*** Opening Given data ***
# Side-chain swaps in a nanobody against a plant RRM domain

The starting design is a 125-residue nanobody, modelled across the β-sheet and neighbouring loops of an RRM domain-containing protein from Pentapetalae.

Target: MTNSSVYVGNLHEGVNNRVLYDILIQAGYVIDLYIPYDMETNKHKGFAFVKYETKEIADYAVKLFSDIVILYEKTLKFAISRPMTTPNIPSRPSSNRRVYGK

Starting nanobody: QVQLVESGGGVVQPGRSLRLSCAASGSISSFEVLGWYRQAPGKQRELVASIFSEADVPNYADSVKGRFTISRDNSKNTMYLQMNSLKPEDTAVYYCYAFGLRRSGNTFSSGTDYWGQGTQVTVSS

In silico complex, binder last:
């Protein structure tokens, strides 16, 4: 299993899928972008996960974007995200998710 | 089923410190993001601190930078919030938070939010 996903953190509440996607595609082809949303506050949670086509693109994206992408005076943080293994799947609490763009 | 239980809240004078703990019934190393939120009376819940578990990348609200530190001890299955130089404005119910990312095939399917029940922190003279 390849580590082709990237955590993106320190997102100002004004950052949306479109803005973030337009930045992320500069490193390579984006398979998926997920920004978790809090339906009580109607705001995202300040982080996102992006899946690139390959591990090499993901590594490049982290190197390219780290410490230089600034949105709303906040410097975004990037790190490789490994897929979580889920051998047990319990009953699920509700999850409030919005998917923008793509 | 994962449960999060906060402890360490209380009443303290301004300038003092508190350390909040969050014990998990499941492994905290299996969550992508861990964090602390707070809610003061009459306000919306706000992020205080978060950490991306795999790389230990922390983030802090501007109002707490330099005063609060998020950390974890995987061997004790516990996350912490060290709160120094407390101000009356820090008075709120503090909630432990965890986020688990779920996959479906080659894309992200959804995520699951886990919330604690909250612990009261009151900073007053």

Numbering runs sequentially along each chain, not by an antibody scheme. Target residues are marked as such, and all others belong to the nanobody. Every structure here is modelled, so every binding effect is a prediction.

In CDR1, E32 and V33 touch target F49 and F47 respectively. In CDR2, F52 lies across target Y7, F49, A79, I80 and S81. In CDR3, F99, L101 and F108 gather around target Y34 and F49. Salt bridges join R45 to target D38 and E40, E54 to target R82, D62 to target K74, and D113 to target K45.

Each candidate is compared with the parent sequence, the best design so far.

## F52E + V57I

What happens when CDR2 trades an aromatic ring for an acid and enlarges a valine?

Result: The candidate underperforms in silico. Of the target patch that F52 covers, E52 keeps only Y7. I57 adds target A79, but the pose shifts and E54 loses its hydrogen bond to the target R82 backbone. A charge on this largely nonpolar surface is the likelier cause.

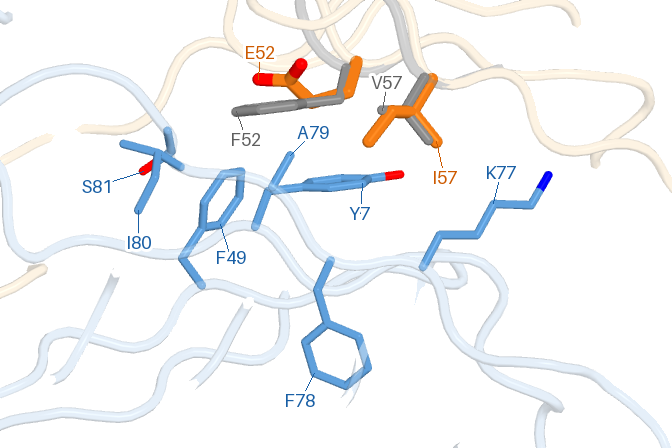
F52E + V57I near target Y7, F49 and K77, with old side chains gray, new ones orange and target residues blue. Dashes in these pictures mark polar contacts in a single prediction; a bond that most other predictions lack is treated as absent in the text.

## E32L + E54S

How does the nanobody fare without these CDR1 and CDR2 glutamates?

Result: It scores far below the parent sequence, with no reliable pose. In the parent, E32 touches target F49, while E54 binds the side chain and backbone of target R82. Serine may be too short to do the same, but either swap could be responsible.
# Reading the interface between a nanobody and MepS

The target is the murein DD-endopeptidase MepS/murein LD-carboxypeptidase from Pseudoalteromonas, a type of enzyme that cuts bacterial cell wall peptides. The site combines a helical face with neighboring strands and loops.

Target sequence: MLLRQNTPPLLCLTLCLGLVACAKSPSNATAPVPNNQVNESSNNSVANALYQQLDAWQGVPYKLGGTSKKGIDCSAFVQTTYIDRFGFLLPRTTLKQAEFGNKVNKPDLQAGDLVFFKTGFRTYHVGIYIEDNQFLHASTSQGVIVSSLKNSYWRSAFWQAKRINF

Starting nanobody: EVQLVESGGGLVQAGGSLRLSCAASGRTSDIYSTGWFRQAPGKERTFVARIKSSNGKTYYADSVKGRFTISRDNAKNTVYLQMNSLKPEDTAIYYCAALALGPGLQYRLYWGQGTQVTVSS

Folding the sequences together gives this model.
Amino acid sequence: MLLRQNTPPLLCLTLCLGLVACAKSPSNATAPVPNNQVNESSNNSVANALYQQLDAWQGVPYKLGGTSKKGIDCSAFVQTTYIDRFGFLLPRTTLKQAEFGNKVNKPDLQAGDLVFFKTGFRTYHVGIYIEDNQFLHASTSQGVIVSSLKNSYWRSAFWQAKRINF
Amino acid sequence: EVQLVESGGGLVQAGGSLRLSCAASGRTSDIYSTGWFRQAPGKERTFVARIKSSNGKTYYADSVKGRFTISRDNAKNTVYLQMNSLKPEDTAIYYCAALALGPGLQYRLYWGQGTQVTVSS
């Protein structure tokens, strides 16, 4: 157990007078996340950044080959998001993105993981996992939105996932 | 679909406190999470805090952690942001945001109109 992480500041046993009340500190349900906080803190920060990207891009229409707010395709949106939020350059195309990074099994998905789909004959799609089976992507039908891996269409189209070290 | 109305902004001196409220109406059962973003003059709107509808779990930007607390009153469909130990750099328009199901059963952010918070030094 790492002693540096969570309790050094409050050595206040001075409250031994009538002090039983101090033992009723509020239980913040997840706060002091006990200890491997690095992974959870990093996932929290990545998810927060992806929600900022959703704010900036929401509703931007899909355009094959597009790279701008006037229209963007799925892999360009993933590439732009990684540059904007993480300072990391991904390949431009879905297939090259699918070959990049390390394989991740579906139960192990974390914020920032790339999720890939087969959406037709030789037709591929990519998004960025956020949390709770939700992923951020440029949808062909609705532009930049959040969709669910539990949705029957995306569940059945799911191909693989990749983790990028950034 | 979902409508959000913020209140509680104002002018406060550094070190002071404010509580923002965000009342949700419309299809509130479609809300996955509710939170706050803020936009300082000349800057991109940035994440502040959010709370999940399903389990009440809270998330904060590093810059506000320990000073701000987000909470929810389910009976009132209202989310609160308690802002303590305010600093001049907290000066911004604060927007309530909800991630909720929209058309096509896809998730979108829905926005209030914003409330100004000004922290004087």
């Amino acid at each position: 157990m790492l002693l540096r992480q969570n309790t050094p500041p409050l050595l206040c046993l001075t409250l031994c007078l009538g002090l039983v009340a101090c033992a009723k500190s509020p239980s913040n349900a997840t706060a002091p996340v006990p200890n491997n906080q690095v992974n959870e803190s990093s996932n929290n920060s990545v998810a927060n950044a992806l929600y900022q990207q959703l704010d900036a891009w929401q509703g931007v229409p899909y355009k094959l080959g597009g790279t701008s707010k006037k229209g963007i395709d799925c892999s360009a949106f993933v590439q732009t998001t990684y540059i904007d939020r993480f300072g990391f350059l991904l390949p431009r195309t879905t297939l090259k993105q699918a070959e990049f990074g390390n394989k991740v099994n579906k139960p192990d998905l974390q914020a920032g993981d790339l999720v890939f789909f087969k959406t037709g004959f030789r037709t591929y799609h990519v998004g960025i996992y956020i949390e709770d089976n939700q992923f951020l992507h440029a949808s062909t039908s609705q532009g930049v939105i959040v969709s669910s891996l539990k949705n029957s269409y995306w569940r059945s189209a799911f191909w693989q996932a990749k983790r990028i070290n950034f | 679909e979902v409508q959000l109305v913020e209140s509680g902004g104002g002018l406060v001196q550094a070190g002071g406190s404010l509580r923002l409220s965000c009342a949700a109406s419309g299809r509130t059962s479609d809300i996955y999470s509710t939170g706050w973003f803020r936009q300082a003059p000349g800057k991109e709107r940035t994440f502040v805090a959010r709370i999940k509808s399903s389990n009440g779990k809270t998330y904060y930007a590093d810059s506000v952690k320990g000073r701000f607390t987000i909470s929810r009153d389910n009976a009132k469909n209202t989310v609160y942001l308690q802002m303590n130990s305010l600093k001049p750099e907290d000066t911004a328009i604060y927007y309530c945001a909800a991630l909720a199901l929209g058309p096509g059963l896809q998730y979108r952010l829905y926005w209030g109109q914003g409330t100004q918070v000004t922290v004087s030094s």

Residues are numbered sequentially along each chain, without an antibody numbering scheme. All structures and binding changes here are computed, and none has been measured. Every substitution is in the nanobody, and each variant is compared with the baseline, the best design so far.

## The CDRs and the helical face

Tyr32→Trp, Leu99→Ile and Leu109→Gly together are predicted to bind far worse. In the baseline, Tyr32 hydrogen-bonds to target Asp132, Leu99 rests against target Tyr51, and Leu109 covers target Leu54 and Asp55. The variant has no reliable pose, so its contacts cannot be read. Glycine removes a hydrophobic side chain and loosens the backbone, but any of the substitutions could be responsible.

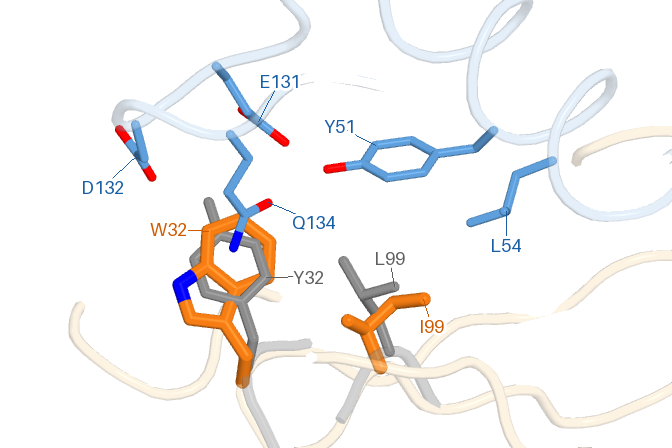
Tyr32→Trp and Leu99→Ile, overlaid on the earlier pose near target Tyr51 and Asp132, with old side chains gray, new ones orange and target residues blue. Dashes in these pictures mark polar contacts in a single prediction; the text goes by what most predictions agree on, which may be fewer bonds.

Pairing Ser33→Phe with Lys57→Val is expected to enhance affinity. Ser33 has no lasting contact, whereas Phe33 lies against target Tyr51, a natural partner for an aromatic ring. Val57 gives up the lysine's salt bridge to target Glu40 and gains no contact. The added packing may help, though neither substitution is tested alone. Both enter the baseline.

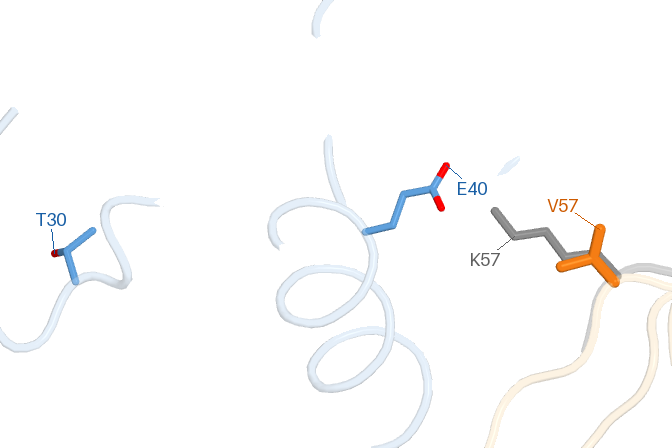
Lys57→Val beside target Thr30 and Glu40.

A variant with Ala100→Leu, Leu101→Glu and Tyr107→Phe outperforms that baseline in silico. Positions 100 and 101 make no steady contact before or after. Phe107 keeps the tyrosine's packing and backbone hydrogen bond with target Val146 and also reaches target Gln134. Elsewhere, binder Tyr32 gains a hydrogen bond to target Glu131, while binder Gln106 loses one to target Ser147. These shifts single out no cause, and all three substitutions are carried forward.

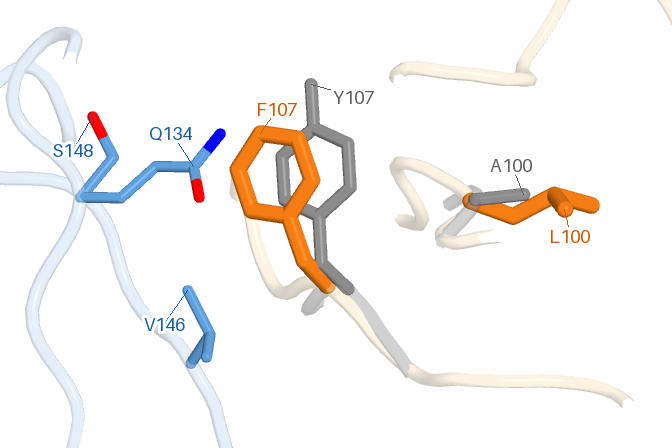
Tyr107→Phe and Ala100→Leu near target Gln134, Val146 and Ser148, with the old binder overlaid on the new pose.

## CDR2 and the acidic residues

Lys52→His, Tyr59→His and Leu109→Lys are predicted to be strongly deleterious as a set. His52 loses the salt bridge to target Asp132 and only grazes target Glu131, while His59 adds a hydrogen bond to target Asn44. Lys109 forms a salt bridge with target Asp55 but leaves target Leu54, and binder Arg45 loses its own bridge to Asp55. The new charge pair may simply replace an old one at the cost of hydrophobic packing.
*** Closing Given data ***
**Task to complete**
Starting with the first line of the listing, output each line exactly until you have included the one containing "The starting design".

**Answer to this exercise**
# Side-chain swaps in a nanobody against a plant RRM domain

The starting design is a 125-residue nanobody, modelled across the β-sheet and neighbouring loops of an RRM domain-containing protein from Pentapetalae.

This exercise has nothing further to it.